#### INSTRUCTIONS TO FOLLOW:
Copy all of the data below without altering a single line.

#### DATA LISTING:
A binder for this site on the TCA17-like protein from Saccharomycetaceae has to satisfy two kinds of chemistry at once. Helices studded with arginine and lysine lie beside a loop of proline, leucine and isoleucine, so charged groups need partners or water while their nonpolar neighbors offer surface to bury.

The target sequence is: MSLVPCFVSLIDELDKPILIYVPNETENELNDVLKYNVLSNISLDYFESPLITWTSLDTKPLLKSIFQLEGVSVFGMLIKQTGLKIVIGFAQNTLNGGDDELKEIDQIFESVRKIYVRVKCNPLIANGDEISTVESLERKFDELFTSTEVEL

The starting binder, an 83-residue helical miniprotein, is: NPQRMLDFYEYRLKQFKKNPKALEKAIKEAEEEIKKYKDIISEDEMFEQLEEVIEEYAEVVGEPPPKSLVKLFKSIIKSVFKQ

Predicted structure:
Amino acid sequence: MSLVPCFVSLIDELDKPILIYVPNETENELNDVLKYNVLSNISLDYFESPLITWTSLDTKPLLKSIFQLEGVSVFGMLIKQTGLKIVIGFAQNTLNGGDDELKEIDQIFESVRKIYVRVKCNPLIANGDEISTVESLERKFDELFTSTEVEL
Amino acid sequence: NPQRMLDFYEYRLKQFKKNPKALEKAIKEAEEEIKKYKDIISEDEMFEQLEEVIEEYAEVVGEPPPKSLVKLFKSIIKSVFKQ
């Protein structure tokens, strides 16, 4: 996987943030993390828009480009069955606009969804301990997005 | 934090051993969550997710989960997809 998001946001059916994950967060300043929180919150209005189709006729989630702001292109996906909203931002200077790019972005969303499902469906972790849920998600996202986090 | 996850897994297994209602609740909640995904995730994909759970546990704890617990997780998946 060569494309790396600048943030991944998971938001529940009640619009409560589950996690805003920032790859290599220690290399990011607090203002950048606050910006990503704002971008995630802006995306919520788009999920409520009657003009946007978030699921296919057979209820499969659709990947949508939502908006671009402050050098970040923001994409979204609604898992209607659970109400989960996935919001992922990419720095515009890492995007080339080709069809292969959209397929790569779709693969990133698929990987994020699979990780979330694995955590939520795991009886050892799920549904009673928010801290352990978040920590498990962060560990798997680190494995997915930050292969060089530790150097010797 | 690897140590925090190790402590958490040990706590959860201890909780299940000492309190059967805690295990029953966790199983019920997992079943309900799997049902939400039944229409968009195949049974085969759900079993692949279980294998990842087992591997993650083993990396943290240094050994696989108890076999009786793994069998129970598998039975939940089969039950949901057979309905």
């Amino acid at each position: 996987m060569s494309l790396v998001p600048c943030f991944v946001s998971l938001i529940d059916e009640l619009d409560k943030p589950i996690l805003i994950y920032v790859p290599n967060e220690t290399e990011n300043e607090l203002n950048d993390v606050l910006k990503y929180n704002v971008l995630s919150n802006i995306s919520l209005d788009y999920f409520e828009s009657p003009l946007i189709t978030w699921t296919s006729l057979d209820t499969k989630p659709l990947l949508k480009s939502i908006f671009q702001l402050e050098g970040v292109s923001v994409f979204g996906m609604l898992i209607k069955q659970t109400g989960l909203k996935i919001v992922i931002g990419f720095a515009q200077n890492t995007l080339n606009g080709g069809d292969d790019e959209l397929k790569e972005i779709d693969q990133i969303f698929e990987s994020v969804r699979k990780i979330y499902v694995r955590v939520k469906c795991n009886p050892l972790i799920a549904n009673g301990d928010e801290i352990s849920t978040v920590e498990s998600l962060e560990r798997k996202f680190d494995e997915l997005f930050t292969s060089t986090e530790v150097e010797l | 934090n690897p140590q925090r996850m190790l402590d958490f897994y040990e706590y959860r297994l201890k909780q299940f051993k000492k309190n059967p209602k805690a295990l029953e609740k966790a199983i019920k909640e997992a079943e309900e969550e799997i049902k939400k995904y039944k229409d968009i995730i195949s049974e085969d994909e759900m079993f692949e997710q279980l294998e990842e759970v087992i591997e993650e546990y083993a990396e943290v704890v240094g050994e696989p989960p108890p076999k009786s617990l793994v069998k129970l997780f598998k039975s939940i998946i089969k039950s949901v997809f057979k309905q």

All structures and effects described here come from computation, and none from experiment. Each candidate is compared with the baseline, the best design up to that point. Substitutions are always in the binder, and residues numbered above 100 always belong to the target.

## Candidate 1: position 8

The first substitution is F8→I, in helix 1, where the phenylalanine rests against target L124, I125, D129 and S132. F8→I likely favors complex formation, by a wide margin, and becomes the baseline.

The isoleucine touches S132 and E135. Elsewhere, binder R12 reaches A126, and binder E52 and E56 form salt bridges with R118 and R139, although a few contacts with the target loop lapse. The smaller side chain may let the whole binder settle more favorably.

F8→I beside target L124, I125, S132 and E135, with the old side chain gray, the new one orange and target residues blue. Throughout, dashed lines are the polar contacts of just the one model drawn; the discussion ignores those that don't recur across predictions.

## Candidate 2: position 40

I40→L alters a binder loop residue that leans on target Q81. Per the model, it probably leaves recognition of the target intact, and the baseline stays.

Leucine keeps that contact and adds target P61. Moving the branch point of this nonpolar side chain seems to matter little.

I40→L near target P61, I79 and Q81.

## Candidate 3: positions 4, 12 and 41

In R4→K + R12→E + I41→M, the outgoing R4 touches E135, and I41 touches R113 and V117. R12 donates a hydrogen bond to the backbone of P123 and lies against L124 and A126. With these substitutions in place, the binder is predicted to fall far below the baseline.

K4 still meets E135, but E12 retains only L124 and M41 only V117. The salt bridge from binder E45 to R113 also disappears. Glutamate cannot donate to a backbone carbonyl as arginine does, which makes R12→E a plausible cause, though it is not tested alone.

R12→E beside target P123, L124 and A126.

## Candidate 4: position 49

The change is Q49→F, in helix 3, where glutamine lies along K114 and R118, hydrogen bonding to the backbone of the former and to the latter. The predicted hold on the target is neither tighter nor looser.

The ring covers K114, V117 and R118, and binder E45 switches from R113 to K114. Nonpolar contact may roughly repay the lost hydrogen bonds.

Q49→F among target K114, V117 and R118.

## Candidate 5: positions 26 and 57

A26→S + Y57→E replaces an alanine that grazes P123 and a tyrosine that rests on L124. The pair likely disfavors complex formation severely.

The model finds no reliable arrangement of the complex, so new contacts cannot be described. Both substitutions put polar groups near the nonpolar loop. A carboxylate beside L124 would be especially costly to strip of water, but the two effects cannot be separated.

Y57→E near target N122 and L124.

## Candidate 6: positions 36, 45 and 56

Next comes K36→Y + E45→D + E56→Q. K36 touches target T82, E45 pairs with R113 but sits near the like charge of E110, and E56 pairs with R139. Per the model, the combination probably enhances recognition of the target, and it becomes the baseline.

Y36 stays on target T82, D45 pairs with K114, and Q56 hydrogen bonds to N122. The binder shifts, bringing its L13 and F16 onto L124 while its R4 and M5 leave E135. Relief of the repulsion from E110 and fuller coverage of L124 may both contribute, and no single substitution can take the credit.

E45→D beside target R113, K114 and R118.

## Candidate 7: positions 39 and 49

#### TASK OUTPUT:
A binder for this site on the TCA17-like protein from Saccharomycetaceae has to satisfy two kinds of chemistry at once. Helices studded with arginine and lysine lie beside a loop of proline, leucine and isoleucine, so charged groups need partners or water while their nonpolar neighbors offer surface to bury.

The target sequence is: MSLVPCFVSLIDELDKPILIYVPNETENELNDVLKYNVLSNISLDYFESPLITWTSLDTKPLLKSIFQLEGVSVFGMLIKQTGLKIVIGFAQNTLNGGDDELKEIDQIFESVRKIYVRVKCNPLIANGDEISTVESLERKFDELFTSTEVEL

The starting binder, an 83-residue helical miniprotein, is: NPQRMLDFYEYRLKQFKKNPKALEKAIKEAEEEIKKYKDIISEDEMFEQLEEVIEEYAEVVGEPPPKSLVKLFKSIIKSVFKQ

Predicted structure:
Amino acid sequence: MSLVPCFVSLIDELDKPILIYVPNETENELNDVLKYNVLSNISLDYFESPLITWTSLDTKPLLKSIFQLEGVSVFGMLIKQTGLKIVIGFAQNTLNGGDDELKEIDQIFESVRKIYVRVKCNPLIANGDEISTVESLERKFDELFTSTEVEL
Amino acid sequence: NPQRMLDFYEYRLKQFKKNPKALEKAIKEAEEEIKKYKDIISEDEMFEQLEEVIEEYAEVVGEPPPKSLVKLFKSIIKSVFKQ
């Protein structure tokens, strides 16, 4: 996987943030993390828009480009069955606009969804301990997005 | 934090051993969550997710989960997809 998001946001059916994950967060300043929180919150209005189709006729989630702001292109996906909203931002200077790019972005969303499902469906972790849920998600996202986090 | 996850897994297994209602609740909640995904995730994909759970546990704890617990997780998946 060569494309790396600048943030991944998971938001529940009640619009409560589950996690805003920032790859290599220690290399990011607090203002950048606050910006990503704002971008995630802006995306919520788009999920409520009657003009946007978030699921296919057979209820499969659709990947949508939502908006671009402050050098970040923001994409979204609604898992209607659970109400989960996935919001992922990419720095515009890492995007080339080709069809292969959209397929790569779709693969990133698929990987994020699979990780979330694995955590939520795991009886050892799920549904009673928010801290352990978040920590498990962060560990798997680190494995997915930050292969060089530790150097010797 | 690897140590925090190790402590958490040990706590959860201890909780299940000492309190059967805690295990029953966790199983019920997992079943309900799997049902939400039944229409968009195949049974085969759900079993692949279980294998990842087992591997993650083993990396943290240094050994696989108890076999009786793994069998129970598998039975939940089969039950949901057979309905």
């Amino acid at each position: 996987m060569s494309l790396v998001p600048c943030f991944v946001s998971l938001i529940d059916e009640l619009d409560k943030p589950i996690l805003i994950y920032v790859p290599n967060e220690t290399e990011n300043e607090l203002n950048d993390v606050l910006k990503y929180n704002v971008l995630s919150n802006i995306s919520l209005d788009y999920f409520e828009s009657p003009l946007i189709t978030w699921t296919s006729l057979d209820t499969k989630p659709l990947l949508k480009s939502i908006f671009q702001l402050e050098g970040v292109s923001v994409f979204g996906m609604l898992i209607k069955q659970t109400g989960l909203k996935i919001v992922i931002g990419f720095a515009q200077n890492t995007l080339n606009g080709g069809d292969d790019e959209l397929k790569e972005i779709d693969q990133i969303f698929e990987s994020v969804r699979k990780i979330y499902v694995r955590v939520k469906c795991n009886p050892l972790i799920a549904n009673g301990d928010e801290i352990s849920t978040v920590e498990s998600l962060e560990r798997k996202f680190d494995e997915l997005f930050t292969s060089t986090e530790v150097e010797l | 934090n690897p140590q925090r996850m190790l402590d958490f897994y040990e706590y959860r297994l201890k909780q299940f051993k000492k309190n059967p209602k805690a295990l029953e609740k966790a199983i019920k909640e997992a079943e309900e969550e799997i049902k939400k995904y039944k229409d968009i995730i195949s049974e085969d994909e759900m079993f692949e997710q279980l294998e990842e759970v087992i591997e993650e546990y083993a990396e943290v704890v240094g050994e696989p989960p108890p076999k009786s617990l793994v069998k129970l997780f598998k039975s939940i998946i089969k039950s949901v997809f057979k309905q």

All structures and effects described here come from computation, and none from experiment. Each candidate is compared with the baseline, the best design up to that point. Substitutions are always in the binder, and residues numbered above 100 always belong to the target.

## Candidate 1: position 8

The first substitution is F8→I, in helix 1, where the phenylalanine rests against target L124, I125, D129 and S132. F8→I likely favors complex formation, by a wide margin, and becomes the baseline.

The isoleucine touches S132 and E135. Elsewhere, binder R12 reaches A126, and binder E52 and E56 form salt bridges with R118 and R139, although a few contacts with the target loop lapse. The smaller side chain may let the whole binder settle more favorably.

F8→I beside target L124, I125, S132 and E135, with the old side chain gray, the new one orange and target residues blue. Throughout, dashed lines are the polar contacts of just the one model drawn; the discussion ignores those that don't recur across predictions.

## Candidate 2: position 40

I40→L alters a binder loop residue that leans on target Q81. Per the model, it probably leaves recognition of the target intact, and the baseline stays.

Leucine keeps that contact and adds target P61. Moving the branch point of this nonpolar side chain seems to matter little.

I40→L near target P61, I79 and Q81.

## Candidate 3: positions 4, 12 and 41

In R4→K + R12→E + I41→M, the outgoing R4 touches E135, and I41 touches R113 and V117. R12 donates a hydrogen bond to the backbone of P123 and lies against L124 and A126. With these substitutions in place, the binder is predicted to fall far below the baseline.

K4 still meets E135, but E12 retains only L124 and M41 only V117. The salt bridge from binder E45 to R113 also disappears. Glutamate cannot donate to a backbone carbonyl as arginine does, which makes R12→E a plausible cause, though it is not tested alone.

R12→E beside target P123, L124 and A126.

## Candidate 4: position 49

The change is Q49→F, in helix 3, where glutamine lies along K114 and R118, hydrogen bonding to the backbone of the former and to the latter. The predicted hold on the target is neither tighter nor looser.

The ring covers K114, V117 and R118, and binder E45 switches from R113 to K114. Nonpolar contact may roughly repay the lost hydrogen bonds.

Q49→F among target K114, V117 and R118.

## Candidate 5: positions 26 and 57

A26→S + Y57→E replaces an alanine that grazes P123 and a tyrosine that rests on L124. The pair likely disfavors complex formation severely.

The model finds no reliable arrangement of the complex, so new contacts cannot be described. Both substitutions put polar groups near the nonpolar loop. A carboxylate beside L124 would be especially costly to strip of water, but the two effects cannot be separated.

Y57→E near target N122 and L124.

## Candidate 6: positions 36, 45 and 56

Next comes K36→Y + E45→D + E56→Q. K36 touches target T82, E45 pairs with R113 but sits near the like charge of E110, and E56 pairs with R139. Per the model, the combination probably enhances recognition of the target, and it becomes the baseline.

Y36 stays on target T82, D45 pairs with K114, and Q56 hydrogen bonds to N122. The binder shifts, bringing its L13 and F16 onto L124 while its R4 and M5 leave E135. Relief of the repulsion from E110 and fuller coverage of L124 may both contribute, and no single substitution can take the credit.

E45→D beside target R113, K114 and R118.

## Candidate 7: positions 39 and 49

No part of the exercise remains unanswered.